Große Gießereimodelle einfach fräsen

Die Duisburger Modellfabrik GmbH hat sich auf große Gießereimodelle aus Holz, Kunststoff-Blockmaterial oder Schaumstoff spezialisiert, die zum Beispiel für die Herstellung von Maschinenbetten, Dieselmotoren oder Komponenten für Windkraftanlagen benötigt werden. Abmaße von mehreren Metern in Breite, Höhe und Tiefe sind keine Seltenheit. Modellbauer haben traditionell handwerkliche Strukturen, vor allem wenn sie in diesen Dimensionen arbeiten. Die Konturen der Bauteile setzen sich aus Regelgeometrien zusammen, die schrittweise abgearbeitet und zusammengefügt werden. Besonders beanspruchte Oberflächen werden aus Kunststoff gefertigt. Dabei baut man zunächst das Negativ und erzeugt über diesen Umweg die gewünschte Außenhaut.
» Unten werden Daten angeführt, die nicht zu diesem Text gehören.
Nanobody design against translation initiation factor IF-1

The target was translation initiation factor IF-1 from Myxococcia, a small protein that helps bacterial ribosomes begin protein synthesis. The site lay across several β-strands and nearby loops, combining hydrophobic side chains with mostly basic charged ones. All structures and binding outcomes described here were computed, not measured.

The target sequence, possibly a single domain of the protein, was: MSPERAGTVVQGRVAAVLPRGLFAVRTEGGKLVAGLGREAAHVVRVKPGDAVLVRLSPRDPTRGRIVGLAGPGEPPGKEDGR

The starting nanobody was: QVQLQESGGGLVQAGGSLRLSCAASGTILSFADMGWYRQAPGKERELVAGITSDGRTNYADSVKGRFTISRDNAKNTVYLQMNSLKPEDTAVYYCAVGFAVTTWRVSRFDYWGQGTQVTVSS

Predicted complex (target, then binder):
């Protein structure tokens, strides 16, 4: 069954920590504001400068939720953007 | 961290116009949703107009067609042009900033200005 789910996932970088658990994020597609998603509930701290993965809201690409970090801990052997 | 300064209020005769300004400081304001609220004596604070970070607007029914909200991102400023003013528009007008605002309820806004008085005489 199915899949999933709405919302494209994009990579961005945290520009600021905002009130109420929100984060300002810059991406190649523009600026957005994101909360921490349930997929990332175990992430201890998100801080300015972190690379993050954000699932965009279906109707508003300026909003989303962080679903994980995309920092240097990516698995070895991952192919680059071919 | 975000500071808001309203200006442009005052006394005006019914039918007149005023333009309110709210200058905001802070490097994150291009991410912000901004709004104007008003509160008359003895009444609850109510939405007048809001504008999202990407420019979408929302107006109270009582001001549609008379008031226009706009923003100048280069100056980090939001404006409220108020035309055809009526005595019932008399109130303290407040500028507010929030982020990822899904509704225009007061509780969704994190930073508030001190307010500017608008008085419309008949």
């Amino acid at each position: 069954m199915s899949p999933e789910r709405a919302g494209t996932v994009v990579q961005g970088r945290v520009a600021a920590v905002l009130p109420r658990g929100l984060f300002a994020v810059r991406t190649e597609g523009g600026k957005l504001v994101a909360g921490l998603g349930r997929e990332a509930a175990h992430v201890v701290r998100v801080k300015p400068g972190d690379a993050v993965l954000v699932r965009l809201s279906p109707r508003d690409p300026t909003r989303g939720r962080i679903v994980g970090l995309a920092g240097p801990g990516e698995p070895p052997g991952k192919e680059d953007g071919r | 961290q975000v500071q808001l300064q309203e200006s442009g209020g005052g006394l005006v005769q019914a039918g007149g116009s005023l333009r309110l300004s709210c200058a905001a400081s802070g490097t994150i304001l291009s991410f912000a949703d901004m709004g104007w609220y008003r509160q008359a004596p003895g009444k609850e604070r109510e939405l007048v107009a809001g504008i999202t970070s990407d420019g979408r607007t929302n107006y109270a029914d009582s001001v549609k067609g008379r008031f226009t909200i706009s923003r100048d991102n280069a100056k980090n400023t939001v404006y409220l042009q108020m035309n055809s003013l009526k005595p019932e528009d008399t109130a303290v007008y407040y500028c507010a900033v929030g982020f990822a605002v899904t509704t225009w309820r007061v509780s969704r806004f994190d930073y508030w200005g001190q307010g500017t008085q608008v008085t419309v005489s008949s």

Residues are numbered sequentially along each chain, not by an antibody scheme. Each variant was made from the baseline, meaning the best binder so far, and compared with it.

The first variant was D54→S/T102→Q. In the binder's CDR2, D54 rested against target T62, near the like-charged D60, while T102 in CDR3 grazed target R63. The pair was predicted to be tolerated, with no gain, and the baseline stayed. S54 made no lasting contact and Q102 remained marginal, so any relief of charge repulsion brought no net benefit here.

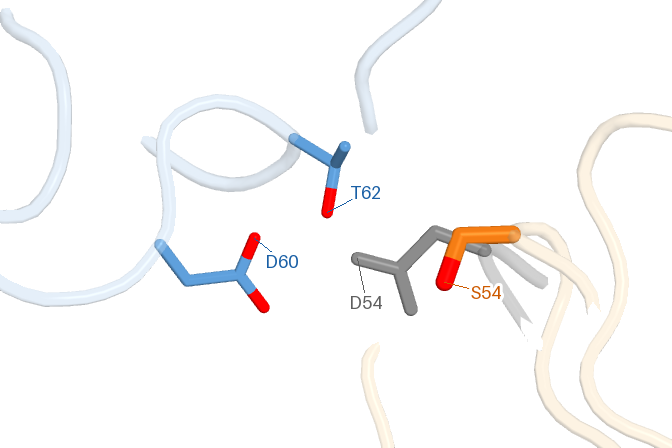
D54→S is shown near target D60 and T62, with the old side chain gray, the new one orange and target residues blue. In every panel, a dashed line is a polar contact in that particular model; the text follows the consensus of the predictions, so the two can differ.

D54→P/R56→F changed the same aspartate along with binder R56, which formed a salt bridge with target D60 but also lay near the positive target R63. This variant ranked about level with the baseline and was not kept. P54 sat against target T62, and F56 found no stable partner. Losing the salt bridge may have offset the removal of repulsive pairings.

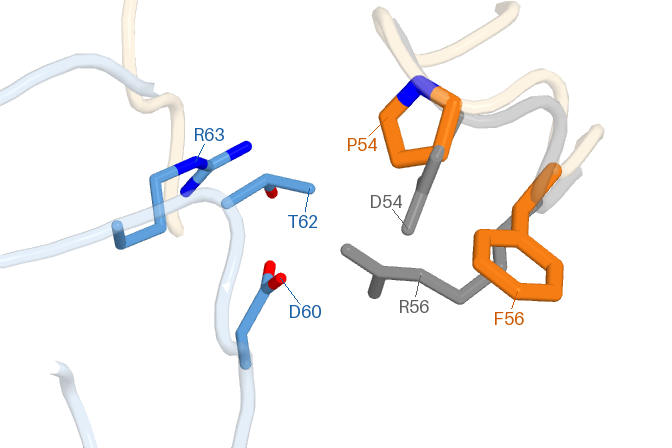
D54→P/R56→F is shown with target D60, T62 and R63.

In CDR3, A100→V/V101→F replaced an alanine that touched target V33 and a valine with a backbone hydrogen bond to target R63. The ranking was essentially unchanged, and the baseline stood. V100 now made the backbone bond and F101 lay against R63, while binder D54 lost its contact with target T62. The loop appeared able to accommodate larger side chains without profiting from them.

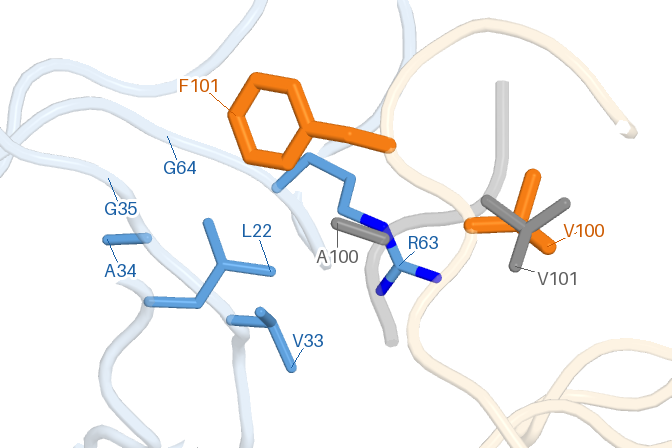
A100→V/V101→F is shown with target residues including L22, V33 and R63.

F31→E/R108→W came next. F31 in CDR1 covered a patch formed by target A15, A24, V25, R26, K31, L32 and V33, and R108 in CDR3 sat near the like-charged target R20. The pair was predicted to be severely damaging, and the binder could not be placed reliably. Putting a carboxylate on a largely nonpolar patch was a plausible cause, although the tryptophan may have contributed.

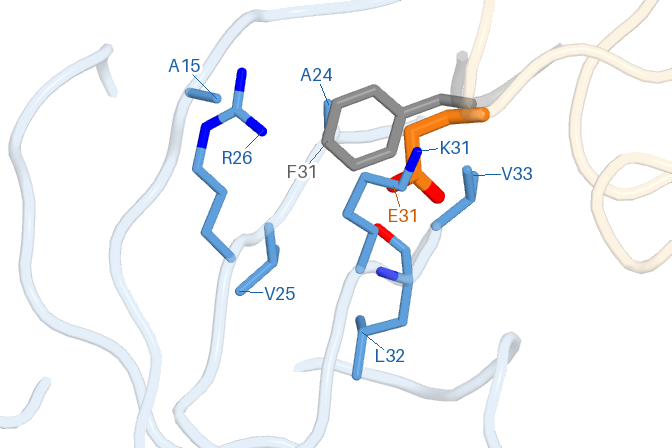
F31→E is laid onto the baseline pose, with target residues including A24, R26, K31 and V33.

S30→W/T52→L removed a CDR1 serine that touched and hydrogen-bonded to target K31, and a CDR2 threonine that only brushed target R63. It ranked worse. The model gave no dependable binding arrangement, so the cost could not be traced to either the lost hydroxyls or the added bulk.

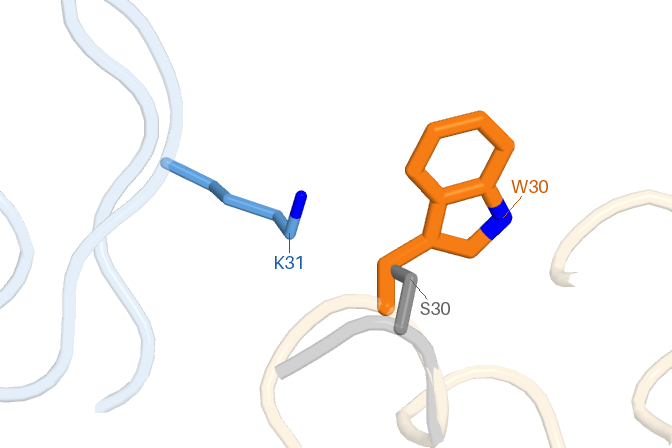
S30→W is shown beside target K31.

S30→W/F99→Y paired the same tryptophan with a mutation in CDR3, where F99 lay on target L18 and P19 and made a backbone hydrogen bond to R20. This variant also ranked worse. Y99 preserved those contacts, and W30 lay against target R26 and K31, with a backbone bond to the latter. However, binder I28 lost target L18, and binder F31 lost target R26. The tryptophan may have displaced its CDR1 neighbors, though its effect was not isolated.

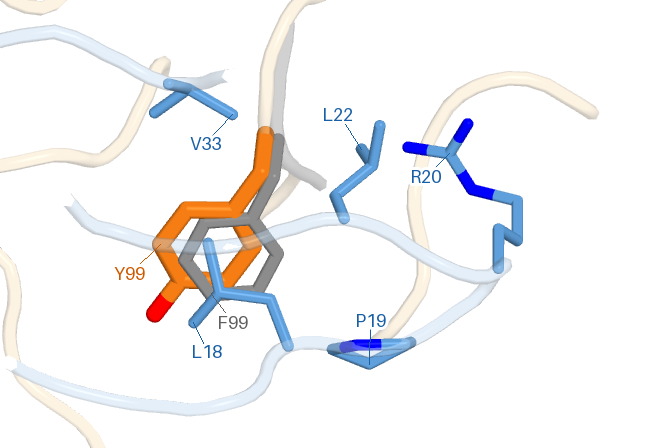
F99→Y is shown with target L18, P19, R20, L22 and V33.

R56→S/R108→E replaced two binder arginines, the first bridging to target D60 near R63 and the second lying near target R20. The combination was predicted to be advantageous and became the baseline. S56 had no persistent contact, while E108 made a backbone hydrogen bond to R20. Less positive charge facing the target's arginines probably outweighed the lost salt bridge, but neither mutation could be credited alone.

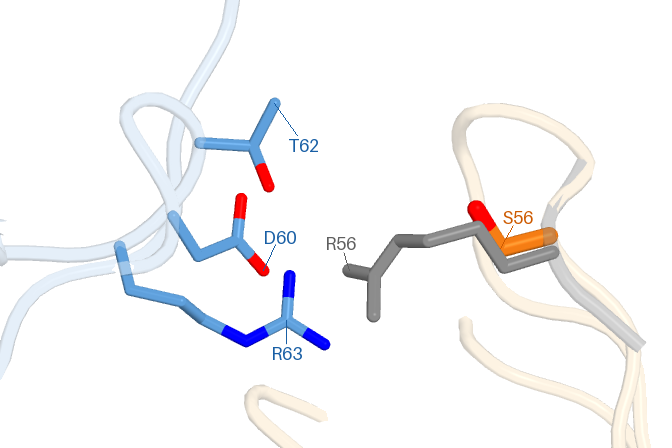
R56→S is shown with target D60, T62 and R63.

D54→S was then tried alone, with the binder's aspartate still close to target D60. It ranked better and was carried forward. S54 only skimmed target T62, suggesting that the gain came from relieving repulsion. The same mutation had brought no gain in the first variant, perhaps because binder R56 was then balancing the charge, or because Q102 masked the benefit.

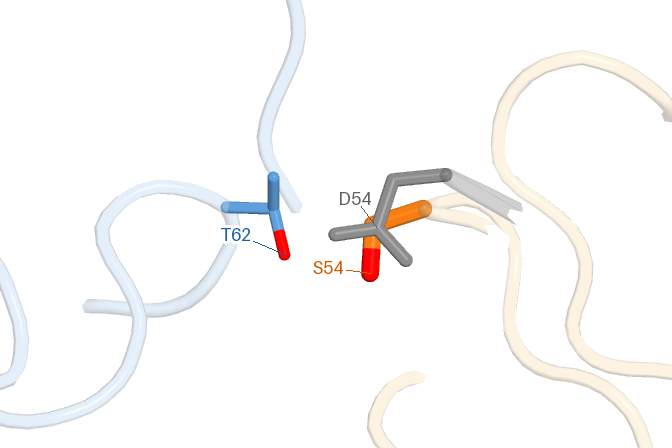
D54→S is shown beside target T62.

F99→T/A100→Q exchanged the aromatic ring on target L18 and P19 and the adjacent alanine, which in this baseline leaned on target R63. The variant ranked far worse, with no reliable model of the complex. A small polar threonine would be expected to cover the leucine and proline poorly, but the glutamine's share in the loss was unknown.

Steigende Ansprüche an die Genauigkeit und die Optimierung der gewünschten Oberflächen zwingen zu neuen Fertigungsstrategien, das rein handwerkliche reicht heute oft nicht mehr aus. „Bei uns kommen inzwischen etwa 95 % aller Bauteile von der Fräse“, erklärt Herbert Schild. „Es hat allerdings schon ein paar Jahre gedauert, bis wir unser heutiges Niveau erreicht hatten. Aber es hat sich gelohnt.“ Auch wenn es nicht ganz ohne manuelle Arbeiten geht, CAD und CAM ziehen sich in der Duisburger Modellfabrik komplett durch die Prozesskette. Das heißt, viele Kunden liefern bereits ein dreidimensionales Datenmodell. Sollten als Basis nur Zeichnungen zur Verfügung stehen, konstruieren es die Modellbauspezialisten selbst. Um auf aktuellem Softwareniveau zu sein, wurde im letzten Jahr das CAD-System VISI eingeführt, das wie WorkNC zur Vero-Gruppe gehört, einem der wachstumsstärksten CAD/CAM-Softwareanbieter im Bereich Werkzeug- und Formenbau. Herbert Schild erklärt: „Wir nutzen VISI, das uns von einem guten Kunden empfohlen wurde, hauptsächlich für Konstruktionsaufgaben. Das Fräsen überlassen wir WorkNC, das nach wie vor die für unsere Zwecke beste Lösung ist.“ WorkNC ist in seiner derzeit aktuellen Version 22.4 installiert – 64 Bit- und mehrprozessorfähig. Ein weiterer Grund, warum die Duisburger Modellfabrik damit gerne arbeitet, ist die große Zahl guter Frässtrategien fürs 2-, 2,5- und 3-D-Bearbeiten und vorteilhaften Automatismen für die Drei-, Vier- und Fünfachsbearbeitung. Zeitsparend ist auch das Bohrfeature in WorkNC. Wenn man zu den Fräsbearbeitungen auch noch die Möglichkeit hat, alle Bohrungen über die Software automatisch zu erledigen, ist das eine zusätzliche Arbeitserleichterung und Zeitersparnis. Dazu werden in WorkNC alle betroffenen Bereiche des Bauteils markiert, dann die zur Verfügung stehenden Werkzeuge festgelegt, und abschließend fügt die Software die Zyklen dem Programm hinzu. Die Anwender sparen sich so das Eingeben der Koordinaten und Programmieren an der Steuerung.